Encapsulation & Name Mangling
Attributes and methods prefixed with double underscores undergo name mangling. This restricts direct external access, enforcing internal visibility while allowing class internals to interact freely.
class NetworkAdapter:
__status_code = 200
def _private_check(self):
return "Active"
def run_diagnostic(self):
if self.__status_code == 200:
return "Online"
return self._private_check()
adapter = NetworkAdapter()
# Direct access triggers AttributeError
# print(adapter.__status_code)
print(adapter.run_diagnostic()) # Online
Inheritance Mechanics
A subclass can extend a base class (single inheritance) or derive from multiple bases (multiple inheritance). When parent classes share method or attribute names, Python applies the Method Resolution Order (MRO), prioritizing left-to-right inheritance.
class BaseUnit:
manufacturer = "Alpha"
def transmit(self):
print("Base signal sent")
class AdvancedUnit(BaseUnit):
firmware = "v4.0"
def transmit(self):
print("Advanced burst mode")
unit = AdvancedUnit()
print(unit.manufacturer) # Alpha
unit.transmit() # Advanced burst mode
Overriding & Parent Invocation
When a subclass overrides a parent's attribute or method, the new version takes precedence. To revert to or combine with the parent logic, reference the base class directly or use super().

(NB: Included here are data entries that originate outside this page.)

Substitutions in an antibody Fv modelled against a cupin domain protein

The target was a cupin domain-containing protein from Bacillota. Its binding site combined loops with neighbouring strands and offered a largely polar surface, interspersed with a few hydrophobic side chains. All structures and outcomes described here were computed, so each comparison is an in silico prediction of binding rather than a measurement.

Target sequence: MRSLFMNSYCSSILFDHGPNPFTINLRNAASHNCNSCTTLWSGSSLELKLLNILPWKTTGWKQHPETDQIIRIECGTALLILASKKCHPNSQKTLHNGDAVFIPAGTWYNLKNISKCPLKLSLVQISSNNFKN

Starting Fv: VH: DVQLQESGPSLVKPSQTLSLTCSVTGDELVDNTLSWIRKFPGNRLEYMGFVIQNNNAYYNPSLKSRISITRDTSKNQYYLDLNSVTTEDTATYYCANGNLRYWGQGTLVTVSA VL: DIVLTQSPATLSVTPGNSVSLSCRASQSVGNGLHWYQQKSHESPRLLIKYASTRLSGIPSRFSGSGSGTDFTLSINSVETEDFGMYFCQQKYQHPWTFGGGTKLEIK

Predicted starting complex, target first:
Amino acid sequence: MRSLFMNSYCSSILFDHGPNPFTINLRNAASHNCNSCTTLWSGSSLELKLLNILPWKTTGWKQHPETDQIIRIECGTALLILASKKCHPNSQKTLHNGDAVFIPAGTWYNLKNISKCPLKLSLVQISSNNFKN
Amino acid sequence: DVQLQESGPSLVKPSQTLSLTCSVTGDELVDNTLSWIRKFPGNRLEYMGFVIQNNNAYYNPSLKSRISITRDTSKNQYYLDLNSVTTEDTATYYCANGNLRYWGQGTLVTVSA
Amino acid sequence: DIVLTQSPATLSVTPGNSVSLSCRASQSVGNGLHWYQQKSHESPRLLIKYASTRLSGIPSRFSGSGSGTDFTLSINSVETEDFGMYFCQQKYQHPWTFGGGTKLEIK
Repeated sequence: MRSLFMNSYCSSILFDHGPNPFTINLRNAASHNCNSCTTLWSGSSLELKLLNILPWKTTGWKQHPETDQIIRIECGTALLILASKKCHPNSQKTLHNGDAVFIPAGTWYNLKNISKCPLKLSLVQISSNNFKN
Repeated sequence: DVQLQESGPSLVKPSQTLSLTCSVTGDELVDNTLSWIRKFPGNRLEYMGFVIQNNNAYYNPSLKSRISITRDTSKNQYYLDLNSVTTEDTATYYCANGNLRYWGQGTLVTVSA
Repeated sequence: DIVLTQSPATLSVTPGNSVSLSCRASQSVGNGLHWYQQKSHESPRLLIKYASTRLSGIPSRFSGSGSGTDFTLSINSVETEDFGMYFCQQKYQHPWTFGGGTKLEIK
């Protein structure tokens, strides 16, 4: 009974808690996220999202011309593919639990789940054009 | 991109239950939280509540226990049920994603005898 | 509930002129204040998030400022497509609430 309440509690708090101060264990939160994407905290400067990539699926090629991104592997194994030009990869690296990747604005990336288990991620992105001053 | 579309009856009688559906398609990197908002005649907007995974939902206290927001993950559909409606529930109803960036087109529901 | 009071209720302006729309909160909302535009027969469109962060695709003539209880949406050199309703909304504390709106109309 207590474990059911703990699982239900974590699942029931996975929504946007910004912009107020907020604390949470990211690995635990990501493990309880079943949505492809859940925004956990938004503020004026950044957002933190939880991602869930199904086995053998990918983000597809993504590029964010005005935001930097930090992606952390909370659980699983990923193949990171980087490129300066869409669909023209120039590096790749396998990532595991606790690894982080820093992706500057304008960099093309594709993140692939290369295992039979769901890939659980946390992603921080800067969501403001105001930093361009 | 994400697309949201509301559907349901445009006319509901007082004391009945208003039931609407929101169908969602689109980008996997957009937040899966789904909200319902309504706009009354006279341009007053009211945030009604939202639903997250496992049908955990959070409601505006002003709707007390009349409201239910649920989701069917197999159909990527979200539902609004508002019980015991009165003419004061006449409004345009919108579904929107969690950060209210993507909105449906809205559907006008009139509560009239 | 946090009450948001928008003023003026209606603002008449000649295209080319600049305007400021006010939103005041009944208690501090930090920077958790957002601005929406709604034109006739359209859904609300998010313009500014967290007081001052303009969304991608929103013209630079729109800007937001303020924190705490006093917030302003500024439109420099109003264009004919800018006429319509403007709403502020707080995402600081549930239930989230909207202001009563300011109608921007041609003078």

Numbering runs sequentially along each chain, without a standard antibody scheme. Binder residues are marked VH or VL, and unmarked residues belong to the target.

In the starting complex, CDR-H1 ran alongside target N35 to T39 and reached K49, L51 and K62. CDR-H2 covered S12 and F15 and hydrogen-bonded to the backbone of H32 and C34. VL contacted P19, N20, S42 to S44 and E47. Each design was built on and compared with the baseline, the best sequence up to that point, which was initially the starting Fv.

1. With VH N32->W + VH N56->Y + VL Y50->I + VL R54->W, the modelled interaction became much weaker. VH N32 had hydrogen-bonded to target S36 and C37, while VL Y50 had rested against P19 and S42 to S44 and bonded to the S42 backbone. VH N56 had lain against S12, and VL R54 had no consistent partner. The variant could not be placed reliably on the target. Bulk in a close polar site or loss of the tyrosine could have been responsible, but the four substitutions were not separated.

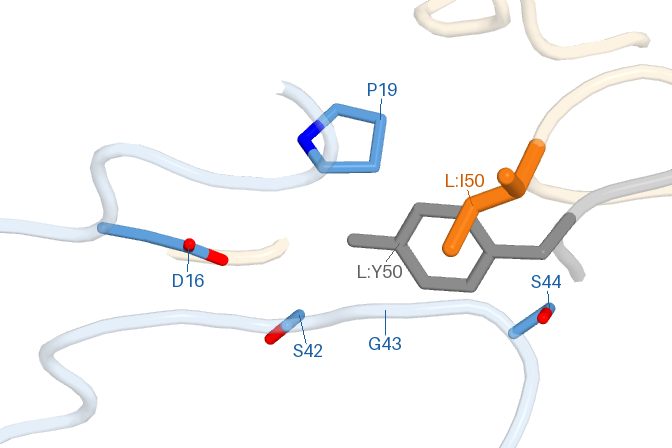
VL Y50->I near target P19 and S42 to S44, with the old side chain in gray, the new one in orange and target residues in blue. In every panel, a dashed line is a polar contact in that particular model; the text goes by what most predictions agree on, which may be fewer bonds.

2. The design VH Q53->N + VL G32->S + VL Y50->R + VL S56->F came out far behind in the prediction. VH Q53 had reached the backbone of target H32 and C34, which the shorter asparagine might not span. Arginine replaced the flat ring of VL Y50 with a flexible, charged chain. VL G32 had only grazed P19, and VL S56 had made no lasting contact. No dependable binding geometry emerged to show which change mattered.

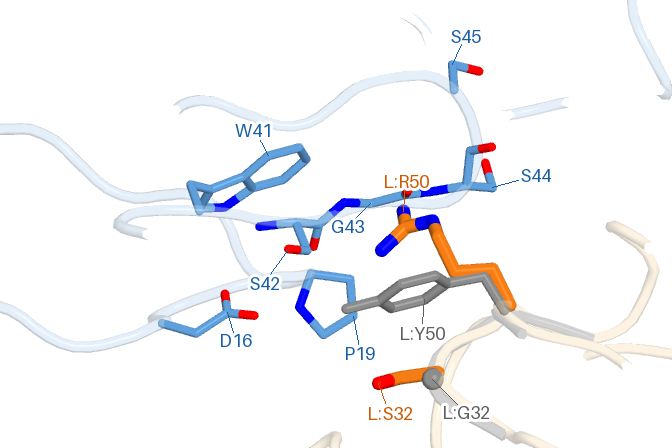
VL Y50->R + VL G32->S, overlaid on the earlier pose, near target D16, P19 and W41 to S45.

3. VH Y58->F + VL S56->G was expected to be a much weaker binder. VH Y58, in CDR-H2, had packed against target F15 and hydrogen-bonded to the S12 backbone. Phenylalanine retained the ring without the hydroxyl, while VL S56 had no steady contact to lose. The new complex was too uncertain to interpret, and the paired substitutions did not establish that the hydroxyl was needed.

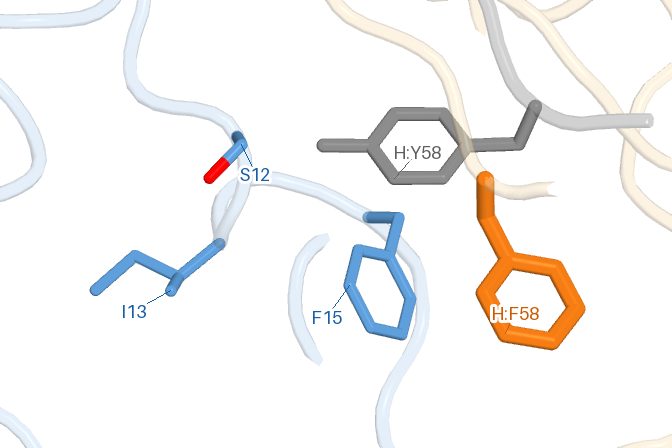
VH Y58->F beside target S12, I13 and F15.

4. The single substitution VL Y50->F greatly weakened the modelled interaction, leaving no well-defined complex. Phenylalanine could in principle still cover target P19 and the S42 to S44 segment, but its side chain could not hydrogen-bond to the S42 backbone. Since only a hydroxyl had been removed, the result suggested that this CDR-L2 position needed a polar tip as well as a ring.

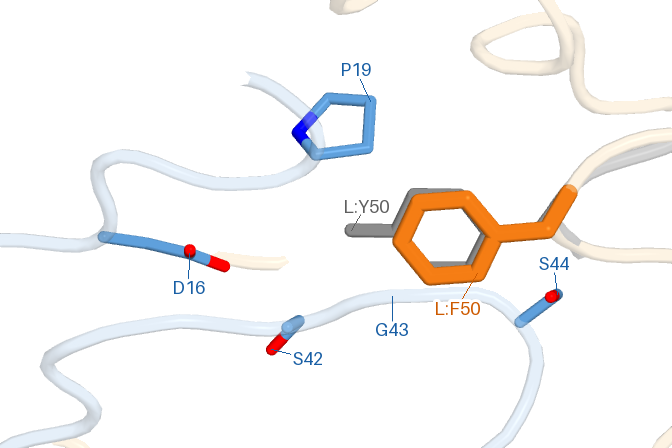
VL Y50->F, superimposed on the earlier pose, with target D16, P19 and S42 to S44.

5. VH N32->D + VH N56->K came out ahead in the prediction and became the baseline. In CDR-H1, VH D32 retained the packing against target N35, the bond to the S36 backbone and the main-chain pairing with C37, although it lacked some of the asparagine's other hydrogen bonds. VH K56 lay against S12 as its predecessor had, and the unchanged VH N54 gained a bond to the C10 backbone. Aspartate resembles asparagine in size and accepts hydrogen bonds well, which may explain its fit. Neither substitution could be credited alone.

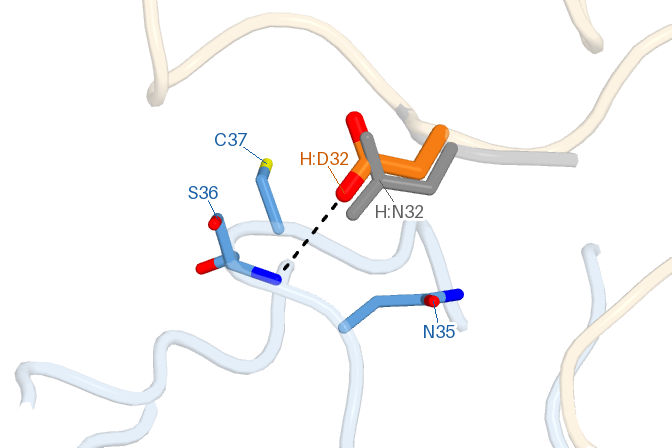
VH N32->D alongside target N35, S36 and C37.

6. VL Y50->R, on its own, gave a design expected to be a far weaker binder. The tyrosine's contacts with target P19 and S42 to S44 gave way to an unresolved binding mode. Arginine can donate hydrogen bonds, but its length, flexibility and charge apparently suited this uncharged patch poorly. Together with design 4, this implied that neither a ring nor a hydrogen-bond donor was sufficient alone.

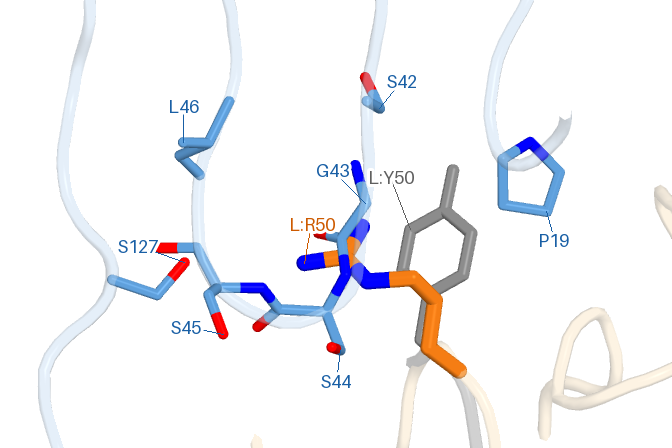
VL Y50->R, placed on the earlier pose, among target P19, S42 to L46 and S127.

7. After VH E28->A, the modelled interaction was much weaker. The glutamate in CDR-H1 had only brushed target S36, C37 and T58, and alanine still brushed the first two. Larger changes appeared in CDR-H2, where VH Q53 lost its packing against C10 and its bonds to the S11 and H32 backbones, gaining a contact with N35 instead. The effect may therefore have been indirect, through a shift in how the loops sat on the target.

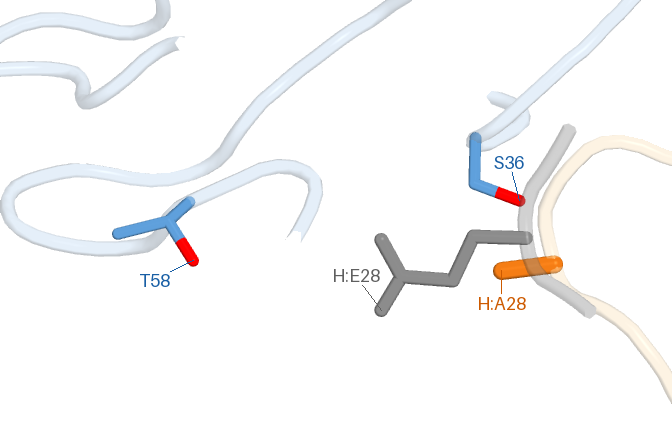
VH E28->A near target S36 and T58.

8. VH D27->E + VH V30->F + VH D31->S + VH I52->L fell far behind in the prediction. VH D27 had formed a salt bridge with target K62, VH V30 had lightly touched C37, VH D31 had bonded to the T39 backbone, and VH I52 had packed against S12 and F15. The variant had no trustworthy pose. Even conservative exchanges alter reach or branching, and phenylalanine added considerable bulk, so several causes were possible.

class EnhancedUnit(AdvancedUnit):
def transmit(self):
print(f"Origin: {AdvancedUnit.manufacturer}")
super().transmit()
print("Custom enhancement applied")
e = EnhancedUnit()
e.transmit()
# Origin: Alpha
# Advanced burst mode
# Custom enhancement applied
Polymorphism & Abstract Patterns
Polymorphism allows uniform function calls across heterogeneous objects sharing a common interface. This is typically achieved through inheritance or abstract base definitions.
class Sensor:
def read_data(self):
raise NotImplementedError
class TempSensor(Sensor):
def read_data(self):
return "24°C"
class PressureSensor(Sensor):
def read_data(self):
return "1013 hPa"
def collect(s: Sensor):
print(s.read_data())
collect(TempSensor())
collect(PressureSensor())
Static Type Annotations
Type hints improve code readability and enable static analysis without affecting runtime behavior. They apply to variables, function parameters, and return values.
import random
counter: int = 42
labels: list[str] = ["A", "B"]
config: dict[str, float] = {"rate": 0.85}
combo_tuple: tuple[int, str, bool] = (1, "yes", True)
def parse_input(data: list[str]) -> int:
return len(data)
# Comment-style fallback for dynamic expressions
value = random.choice([1, 2, 3]) # type: int
Alternative types specify value boundaries using Union:
from typing import Union
payload: Union[str, int]
def resolve(val: Union[str, int]) -> str:
return str(val)
Closures & Nonlocal Scope
A closure captures variables from its enclosing lexical scope. Even after the outer funcsion completes execution, the nested function retains access to those captured values. Modifying the outer scope variable requires the nonlocal declaration.
def create_counter(start):
count = start
def increment(step):
nonlocal count
count += step
return count
return increment
tick = create_counter(5)
print(tick(2)) # 7
print(tick(3)) # 10
Function Decoration Patterns
Decorators wrap functions to inject pre- and post-execution logic. They internally rely on closures and must preserve the original signature using *args and **kwargs.
def log_execution(func):
def wrapper(*args, **kwargs):
result = func(*args, **kwargs)
return result
return wrapper
@log_execution
def calculate(a, b):
return a + b
print(calculate(10, 5))
The @decorator_name syntax provides a cleaner alternative to manual assignment, automatically replacing the decorated function with the wrapped version.